Stef: If I ever date, I would demand they bring me a dragon. Like, a living one, not a dead one. Why would you kill a dragon, you monster????
Ryan: You’re not keeping a dragon in your office, sweetheart.
Stef: Dad?
Ryan: No.
Stef: You don’t even know what I’m going to ask for…
Ryan: Was it something I would disapprove of?
Stef: Fine…
Parkers: We need a kidney. We don’t care where it comes from.
Taylor:
Mags: Sir?
Taylor:
Mags: Yes, sir, coming, sir.
Jones: There’s no such thing as vampires. Really. I promise. You don’t have to wear garlic around your neck.
Jones: No, you can’t claim Chris Hemsworth is a witness and put him in protective custody. Don’t make me turn this into an order.
Jones: Let me put this plainly.
Jones: OPERATION KIDNAP THOR IS A NO GO
Jones: Recruits, if someone asks if you’re a god…
Jones: They’re probably quoting Ghostbusters.
Jones: But always say yes.
Jones: You should always feel like you’re a god.
Jones: <3
Jones: Cupid isn’t real. If you see a little fucker flying around and firing arrows, call Combat FFS!
Jones: Air traffic regulations aren’t a joke. Stop making UFO drones. There are three days a year when we can fuck about like that, today isn’t one of them.
Jones: Time travel, unlike Cupid, is real. If you find someone out of their time, let me question them. I have a program I can run so I can extract the most pertinent information from them in the least amount of time.

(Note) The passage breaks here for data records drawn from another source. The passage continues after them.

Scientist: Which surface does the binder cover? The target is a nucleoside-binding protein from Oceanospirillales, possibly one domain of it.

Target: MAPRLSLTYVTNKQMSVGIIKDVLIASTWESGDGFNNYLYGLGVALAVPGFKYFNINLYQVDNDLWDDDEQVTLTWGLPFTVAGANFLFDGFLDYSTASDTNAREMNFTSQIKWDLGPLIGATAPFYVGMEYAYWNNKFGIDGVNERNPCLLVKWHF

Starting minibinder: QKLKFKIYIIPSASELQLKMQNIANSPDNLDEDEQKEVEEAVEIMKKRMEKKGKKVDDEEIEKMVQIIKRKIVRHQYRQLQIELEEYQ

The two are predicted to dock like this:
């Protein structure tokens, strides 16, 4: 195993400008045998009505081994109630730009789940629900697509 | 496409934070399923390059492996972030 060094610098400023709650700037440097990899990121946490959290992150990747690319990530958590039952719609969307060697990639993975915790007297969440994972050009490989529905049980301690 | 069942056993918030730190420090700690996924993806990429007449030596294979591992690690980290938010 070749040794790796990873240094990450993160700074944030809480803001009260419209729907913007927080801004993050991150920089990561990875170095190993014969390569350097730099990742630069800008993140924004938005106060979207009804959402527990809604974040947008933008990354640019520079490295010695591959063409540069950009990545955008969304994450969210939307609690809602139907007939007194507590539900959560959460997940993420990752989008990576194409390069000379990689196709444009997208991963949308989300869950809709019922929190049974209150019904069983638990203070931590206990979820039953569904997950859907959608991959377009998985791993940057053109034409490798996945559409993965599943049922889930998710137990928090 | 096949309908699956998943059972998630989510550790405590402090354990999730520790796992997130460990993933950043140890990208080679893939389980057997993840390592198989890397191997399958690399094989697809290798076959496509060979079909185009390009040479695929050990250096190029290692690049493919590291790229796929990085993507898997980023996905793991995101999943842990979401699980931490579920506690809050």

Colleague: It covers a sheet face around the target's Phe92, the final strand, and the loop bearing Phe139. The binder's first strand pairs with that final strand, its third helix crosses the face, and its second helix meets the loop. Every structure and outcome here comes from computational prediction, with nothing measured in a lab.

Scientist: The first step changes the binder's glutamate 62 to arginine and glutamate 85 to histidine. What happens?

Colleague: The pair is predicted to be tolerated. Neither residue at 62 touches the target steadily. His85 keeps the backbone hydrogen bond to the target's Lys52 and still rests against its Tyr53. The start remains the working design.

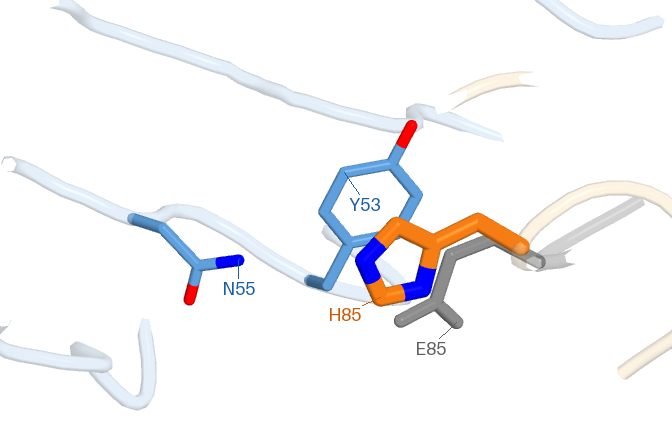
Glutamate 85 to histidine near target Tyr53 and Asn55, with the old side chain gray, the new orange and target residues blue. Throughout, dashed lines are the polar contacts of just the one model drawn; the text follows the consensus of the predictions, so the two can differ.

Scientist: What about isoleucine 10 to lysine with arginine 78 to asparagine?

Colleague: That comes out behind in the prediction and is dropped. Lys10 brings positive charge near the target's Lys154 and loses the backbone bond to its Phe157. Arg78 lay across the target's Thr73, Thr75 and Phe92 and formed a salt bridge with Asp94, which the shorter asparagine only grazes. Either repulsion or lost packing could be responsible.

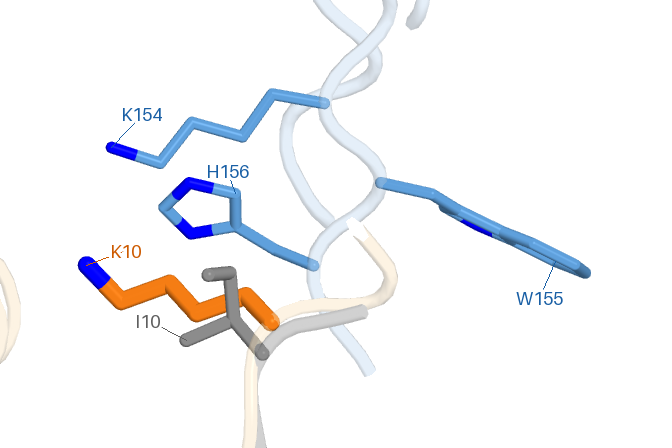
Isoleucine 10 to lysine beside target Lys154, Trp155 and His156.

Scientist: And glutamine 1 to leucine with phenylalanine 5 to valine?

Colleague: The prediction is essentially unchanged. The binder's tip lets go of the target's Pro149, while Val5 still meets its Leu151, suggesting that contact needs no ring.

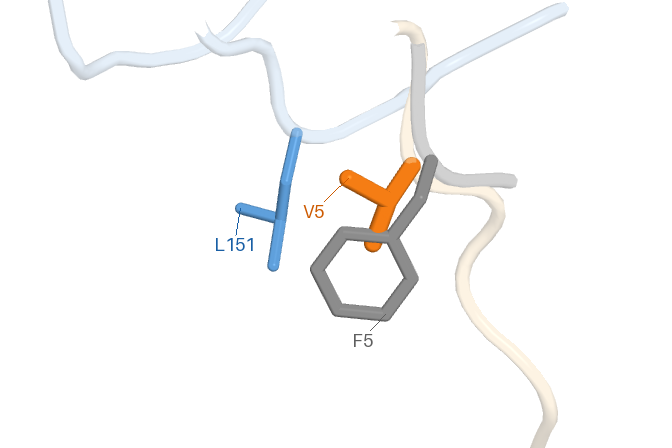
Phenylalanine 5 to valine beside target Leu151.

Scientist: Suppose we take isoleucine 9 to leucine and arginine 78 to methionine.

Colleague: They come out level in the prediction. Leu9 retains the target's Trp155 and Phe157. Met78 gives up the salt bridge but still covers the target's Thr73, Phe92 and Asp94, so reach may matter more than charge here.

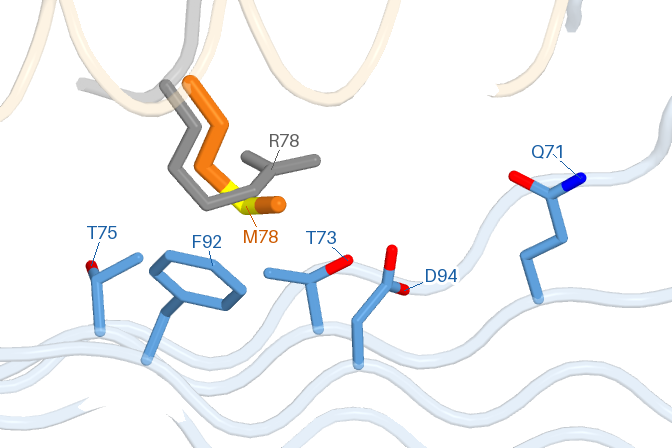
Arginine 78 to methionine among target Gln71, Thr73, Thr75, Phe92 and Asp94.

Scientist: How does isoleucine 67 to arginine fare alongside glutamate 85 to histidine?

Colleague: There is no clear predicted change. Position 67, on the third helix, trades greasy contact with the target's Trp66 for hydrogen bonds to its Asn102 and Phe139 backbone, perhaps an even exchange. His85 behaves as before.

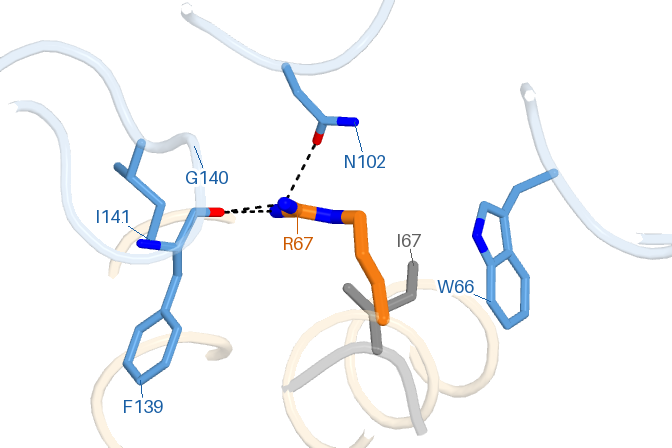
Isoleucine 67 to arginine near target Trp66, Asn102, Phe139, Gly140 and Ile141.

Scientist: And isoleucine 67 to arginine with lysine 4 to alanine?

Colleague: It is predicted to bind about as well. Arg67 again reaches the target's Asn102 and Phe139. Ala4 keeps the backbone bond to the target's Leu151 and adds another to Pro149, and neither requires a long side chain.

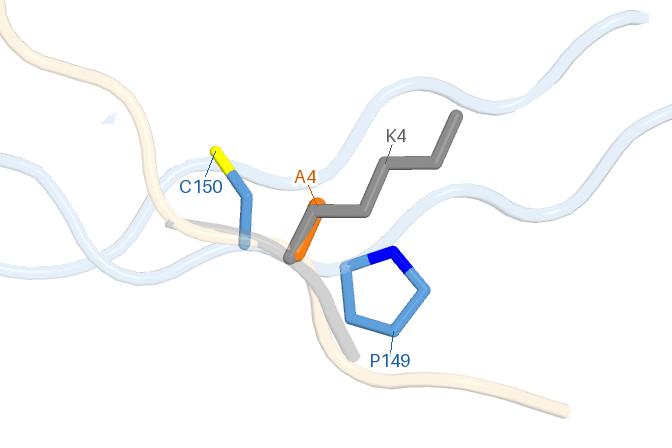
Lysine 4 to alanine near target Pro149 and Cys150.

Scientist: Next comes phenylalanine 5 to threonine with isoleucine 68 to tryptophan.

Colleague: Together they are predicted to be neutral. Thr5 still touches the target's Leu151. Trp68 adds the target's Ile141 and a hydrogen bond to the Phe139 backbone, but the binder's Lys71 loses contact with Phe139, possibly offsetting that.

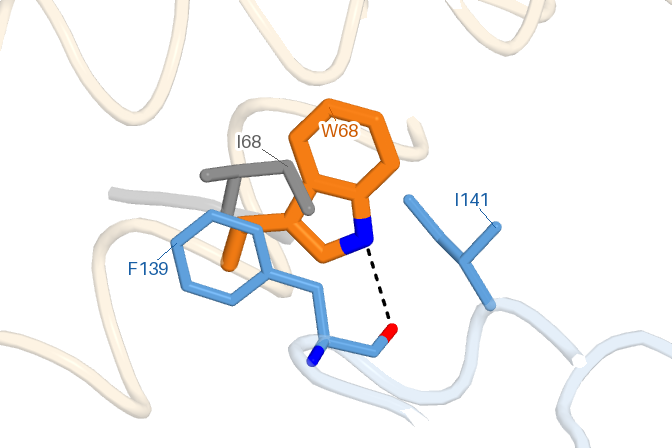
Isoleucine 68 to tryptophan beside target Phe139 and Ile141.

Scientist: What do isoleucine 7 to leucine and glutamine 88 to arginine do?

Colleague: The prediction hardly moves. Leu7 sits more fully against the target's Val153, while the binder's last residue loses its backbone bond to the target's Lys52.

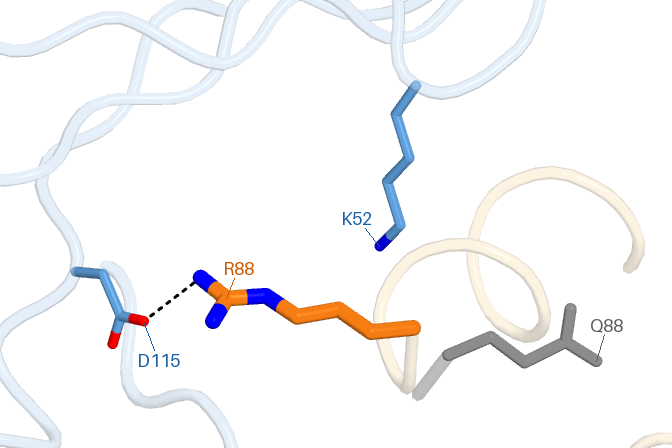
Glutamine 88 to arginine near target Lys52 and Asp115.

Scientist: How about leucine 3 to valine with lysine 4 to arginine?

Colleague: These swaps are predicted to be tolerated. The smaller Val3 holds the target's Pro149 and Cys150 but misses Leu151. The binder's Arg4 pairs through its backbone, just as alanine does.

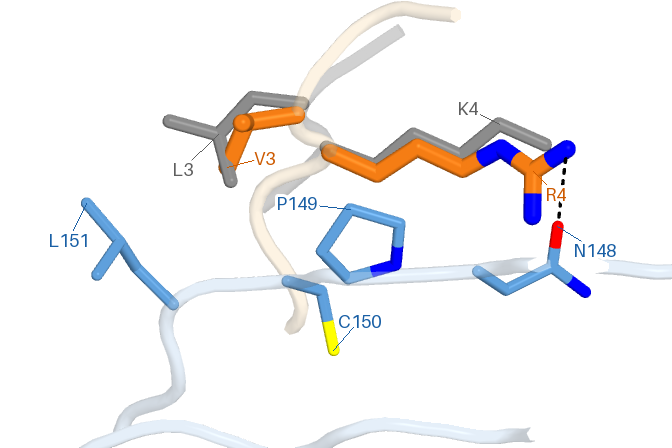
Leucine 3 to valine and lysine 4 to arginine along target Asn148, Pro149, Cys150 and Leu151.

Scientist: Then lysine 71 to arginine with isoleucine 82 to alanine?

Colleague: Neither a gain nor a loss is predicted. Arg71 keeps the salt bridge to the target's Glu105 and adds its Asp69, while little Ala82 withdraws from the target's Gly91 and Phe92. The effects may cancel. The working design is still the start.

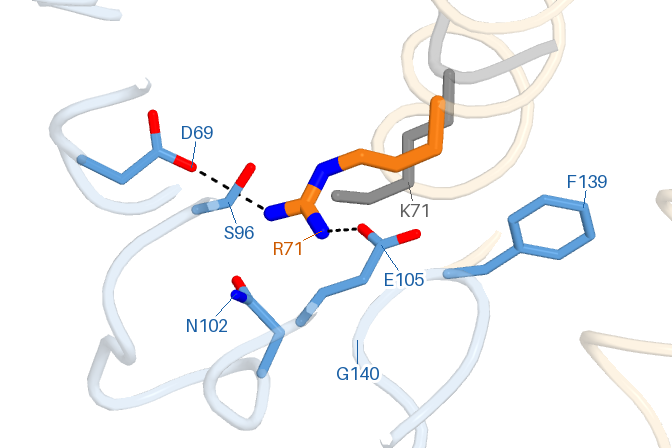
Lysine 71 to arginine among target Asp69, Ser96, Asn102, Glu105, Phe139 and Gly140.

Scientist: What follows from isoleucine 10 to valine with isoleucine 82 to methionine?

Jones: Please stop suggesting that Director Ryan and Agent Taylor hatefuck each other behind closed doors.
Jones: Keep that shit to the fanfic archive.
Jones: Please stop suggesting that Agent Taylor is responsible for- Well. Anything. Do not antagonise Combat. Do I really need to tell you the story of Agent Mickey again?
Jones: Or show you the footage?
Jones: Or the medical records?
Jones: “Poke Agent Taylor with a 10ft pole” is not a game we play here.
Jones: Poking dragons is safer!
Stef: I found out how to painlessly detach my limbs!
Stef: ...can someone help me find my right arm?
Jones: Just because I’m made of nanites doesn’t mean I’m Photoshopped.
Jones: You aren’t allowed to play with my hair and state that you can see the pixels.
Jones: Ignore the strange sounds coming from Lab 3.
Jones: See nothing. Say nothing. Drink to forget.